The best, but most disturbing moments, in “Religulous” come during an interview with Arkansas Senator Mark Pryor, who makes the mistake of not taking Maher sufficiently seriously. Pinned between his Bible belt constituents and Maher’s increasingly alarmed questioning, Pryor finally jocularly admits that his disavowal of evolution doesn’t disqualify him from holding a seat in Congress. “You don’t have to pass an IQ test to get elected to the Senate,” scoffs Pryor. With a mordantly executed freeze frame, Maher and Charles play Pryor’s cheekiness as a gotcha moment.
There are some other visibly tweaked spots in “Religulous” that, given the lawsuits that came out of Charles’s previous feature, “Borat,” cause you to wonder whether some of those who agreed to be interviewed dug their holes as deep as the film suggests.
Francis Collins, the scientist who headed the Genome Project that mapped human DNA, looks helpless to explain the textual contradictions of the four Gospels; we can imagine as deep a thinker as Collins making sense of this fairly uncomplicated point if he weren’t being relentlessly soundbited by Charles’s cuts.

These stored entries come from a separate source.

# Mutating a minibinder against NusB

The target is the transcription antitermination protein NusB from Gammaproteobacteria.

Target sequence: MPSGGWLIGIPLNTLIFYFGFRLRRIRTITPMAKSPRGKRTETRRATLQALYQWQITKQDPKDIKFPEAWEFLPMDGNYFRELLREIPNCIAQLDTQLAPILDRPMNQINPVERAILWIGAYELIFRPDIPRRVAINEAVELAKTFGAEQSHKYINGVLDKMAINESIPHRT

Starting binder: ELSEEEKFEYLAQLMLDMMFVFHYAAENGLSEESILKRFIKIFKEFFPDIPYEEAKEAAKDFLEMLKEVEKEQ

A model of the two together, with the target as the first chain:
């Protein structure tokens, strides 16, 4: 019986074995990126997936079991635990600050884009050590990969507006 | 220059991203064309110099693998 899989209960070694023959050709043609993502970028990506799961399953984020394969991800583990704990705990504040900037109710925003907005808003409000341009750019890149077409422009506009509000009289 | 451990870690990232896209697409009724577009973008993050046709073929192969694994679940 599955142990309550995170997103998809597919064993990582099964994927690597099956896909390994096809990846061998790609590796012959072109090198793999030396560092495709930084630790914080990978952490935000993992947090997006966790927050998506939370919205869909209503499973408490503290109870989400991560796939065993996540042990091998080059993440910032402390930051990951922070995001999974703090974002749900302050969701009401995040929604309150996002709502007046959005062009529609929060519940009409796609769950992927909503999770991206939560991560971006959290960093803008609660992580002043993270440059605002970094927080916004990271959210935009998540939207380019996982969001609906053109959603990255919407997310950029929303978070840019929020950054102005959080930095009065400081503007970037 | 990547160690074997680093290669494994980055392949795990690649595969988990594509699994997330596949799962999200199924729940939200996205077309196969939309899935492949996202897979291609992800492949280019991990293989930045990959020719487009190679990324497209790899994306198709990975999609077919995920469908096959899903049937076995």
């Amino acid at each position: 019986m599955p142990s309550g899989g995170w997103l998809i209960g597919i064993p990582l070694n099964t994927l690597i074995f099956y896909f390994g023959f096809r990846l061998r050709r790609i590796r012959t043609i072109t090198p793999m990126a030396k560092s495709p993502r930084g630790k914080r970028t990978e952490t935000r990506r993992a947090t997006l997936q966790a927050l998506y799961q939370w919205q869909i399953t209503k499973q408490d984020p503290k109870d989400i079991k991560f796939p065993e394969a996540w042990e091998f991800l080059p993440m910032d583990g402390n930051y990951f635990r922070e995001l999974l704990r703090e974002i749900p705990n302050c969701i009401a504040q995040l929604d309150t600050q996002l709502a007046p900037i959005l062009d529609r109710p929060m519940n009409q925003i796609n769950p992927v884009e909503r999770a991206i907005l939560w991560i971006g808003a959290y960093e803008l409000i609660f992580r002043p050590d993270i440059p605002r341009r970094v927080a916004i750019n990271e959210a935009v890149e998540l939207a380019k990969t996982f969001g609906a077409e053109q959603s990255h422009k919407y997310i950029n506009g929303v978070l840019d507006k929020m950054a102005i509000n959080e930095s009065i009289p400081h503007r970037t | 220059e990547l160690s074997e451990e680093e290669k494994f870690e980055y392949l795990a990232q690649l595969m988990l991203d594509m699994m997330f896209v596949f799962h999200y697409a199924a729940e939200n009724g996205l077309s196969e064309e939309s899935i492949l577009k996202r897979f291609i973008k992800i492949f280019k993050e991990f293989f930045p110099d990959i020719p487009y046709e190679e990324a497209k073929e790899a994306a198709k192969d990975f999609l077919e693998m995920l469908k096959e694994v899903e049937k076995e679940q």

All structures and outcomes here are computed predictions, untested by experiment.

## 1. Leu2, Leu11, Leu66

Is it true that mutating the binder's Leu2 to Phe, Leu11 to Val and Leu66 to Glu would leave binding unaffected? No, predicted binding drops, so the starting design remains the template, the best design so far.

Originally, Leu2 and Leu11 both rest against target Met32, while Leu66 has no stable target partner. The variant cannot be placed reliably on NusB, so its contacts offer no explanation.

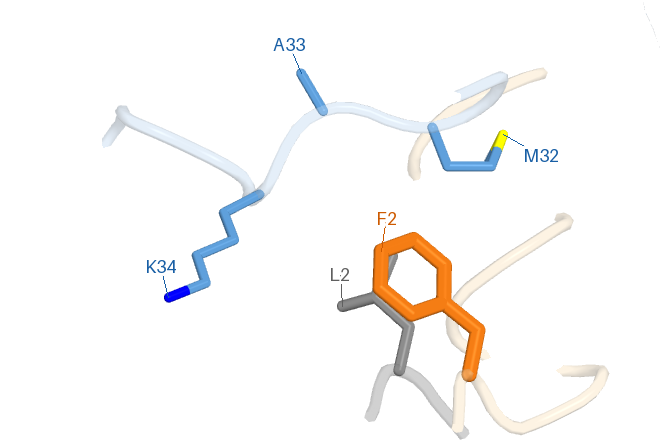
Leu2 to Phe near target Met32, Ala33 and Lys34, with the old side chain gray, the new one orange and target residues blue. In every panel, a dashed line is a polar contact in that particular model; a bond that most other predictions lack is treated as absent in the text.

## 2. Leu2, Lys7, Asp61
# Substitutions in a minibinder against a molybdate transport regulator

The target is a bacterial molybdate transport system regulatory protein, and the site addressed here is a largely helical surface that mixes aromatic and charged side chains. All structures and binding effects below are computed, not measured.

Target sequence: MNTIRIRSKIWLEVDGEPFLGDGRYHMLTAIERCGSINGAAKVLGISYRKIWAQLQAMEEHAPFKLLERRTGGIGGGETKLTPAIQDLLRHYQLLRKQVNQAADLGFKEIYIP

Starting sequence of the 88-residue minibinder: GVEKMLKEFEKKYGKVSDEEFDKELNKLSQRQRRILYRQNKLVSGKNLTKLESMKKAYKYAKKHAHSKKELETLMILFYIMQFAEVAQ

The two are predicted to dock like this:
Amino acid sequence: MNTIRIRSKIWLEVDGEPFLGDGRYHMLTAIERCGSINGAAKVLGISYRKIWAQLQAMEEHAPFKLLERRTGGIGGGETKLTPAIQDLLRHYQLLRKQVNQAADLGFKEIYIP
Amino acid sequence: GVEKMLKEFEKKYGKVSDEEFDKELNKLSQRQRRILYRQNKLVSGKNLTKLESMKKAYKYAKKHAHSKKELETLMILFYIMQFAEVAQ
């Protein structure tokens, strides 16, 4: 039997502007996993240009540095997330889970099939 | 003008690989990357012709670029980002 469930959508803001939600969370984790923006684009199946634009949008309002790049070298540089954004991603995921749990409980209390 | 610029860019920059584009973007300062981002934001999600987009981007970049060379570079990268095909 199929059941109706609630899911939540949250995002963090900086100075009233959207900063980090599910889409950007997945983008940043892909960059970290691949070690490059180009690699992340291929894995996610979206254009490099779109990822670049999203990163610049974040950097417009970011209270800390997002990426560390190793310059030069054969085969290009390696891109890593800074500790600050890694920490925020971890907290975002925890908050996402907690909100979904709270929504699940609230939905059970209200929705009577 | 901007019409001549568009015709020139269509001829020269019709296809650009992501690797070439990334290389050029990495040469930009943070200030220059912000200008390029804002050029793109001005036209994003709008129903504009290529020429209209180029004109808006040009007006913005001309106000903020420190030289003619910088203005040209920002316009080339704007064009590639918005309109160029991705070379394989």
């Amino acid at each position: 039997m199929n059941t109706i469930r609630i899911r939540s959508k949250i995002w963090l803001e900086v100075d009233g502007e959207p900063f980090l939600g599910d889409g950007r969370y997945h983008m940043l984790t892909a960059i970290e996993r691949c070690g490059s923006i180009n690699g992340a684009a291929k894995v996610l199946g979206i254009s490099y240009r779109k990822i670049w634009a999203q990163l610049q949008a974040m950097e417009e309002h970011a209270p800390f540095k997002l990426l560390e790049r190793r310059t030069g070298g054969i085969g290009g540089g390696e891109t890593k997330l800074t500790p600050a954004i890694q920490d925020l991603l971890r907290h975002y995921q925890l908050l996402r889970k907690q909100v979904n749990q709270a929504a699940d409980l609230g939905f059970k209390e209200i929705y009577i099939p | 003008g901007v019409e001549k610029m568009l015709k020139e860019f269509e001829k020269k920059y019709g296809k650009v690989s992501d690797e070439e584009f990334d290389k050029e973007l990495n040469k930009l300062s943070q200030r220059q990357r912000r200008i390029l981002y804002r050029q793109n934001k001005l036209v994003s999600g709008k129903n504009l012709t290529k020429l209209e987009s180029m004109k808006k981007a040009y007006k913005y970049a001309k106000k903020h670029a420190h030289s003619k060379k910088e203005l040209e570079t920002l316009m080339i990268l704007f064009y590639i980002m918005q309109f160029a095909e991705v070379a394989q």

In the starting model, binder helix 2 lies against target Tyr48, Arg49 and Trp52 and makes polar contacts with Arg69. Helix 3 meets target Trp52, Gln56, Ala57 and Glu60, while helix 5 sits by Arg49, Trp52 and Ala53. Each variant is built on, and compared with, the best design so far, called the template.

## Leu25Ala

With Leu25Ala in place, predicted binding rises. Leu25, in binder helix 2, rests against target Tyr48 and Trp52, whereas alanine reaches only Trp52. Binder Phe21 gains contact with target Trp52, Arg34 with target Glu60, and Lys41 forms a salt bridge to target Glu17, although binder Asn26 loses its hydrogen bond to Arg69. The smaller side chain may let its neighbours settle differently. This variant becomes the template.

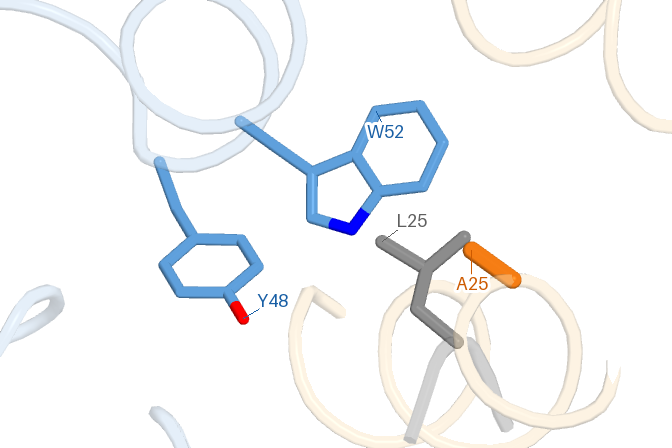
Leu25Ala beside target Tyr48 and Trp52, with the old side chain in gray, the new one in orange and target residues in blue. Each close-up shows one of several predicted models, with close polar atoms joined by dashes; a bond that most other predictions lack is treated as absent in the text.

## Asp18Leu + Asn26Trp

There are other frustrations, even for viewers who fully support Maher’s line and method of inquiry. Of all the believers we see, the only two who seem to measure up to Maher’s standards of benevolence and reasonableness are two Catholic priests. One, the former Vatican astronomer Father George Coyne, explains why Roman Catholic teaching doesn’t require scientific accuracy from Scripture. (The film doesn’t allude to Coyne’s recent departure from the Vatican observatory over his disagreement with Benedict XVI on the origins of the universe.) The other, a Vatican employee he encounters on St. Peter’s Square, delights Maher by shrugging off the doctrine of hell as antiquated and the intervention of saints as superstition.
How these two fit into Maher’s conclusions about religion as a threat to civilization is never made clear. Nor does the film include anyone else who grounds their faith with reason. The film portrays almost all religious thought as if it were stuck in the Middle Ages. As the Vatican official says to Maher, “You don’t keep up with things.”
Maher, who lost his primary platform, the ABC talk show “Politically Incorrect,” in 2001 due to some untoward thoughts about 9/11, has a reputation as a renegade comedian whose B.S. meter is wired too directly to his mouth. “Religulous” will enhance that profile, and perhaps anger some of his opponents afresh, especially in the film’s last minutes, in which Maher pronounces the moral of the movie. (“Religion must die if the world is to survive,” he intones, against a backdrop of mushroom clouds.)
But so late in a film so ripe with laugh–what they call “garbage time” in NFL games–it’s easy to forgive Maher his sermon. When it comes to faith, we’re all bound to get a little religulous.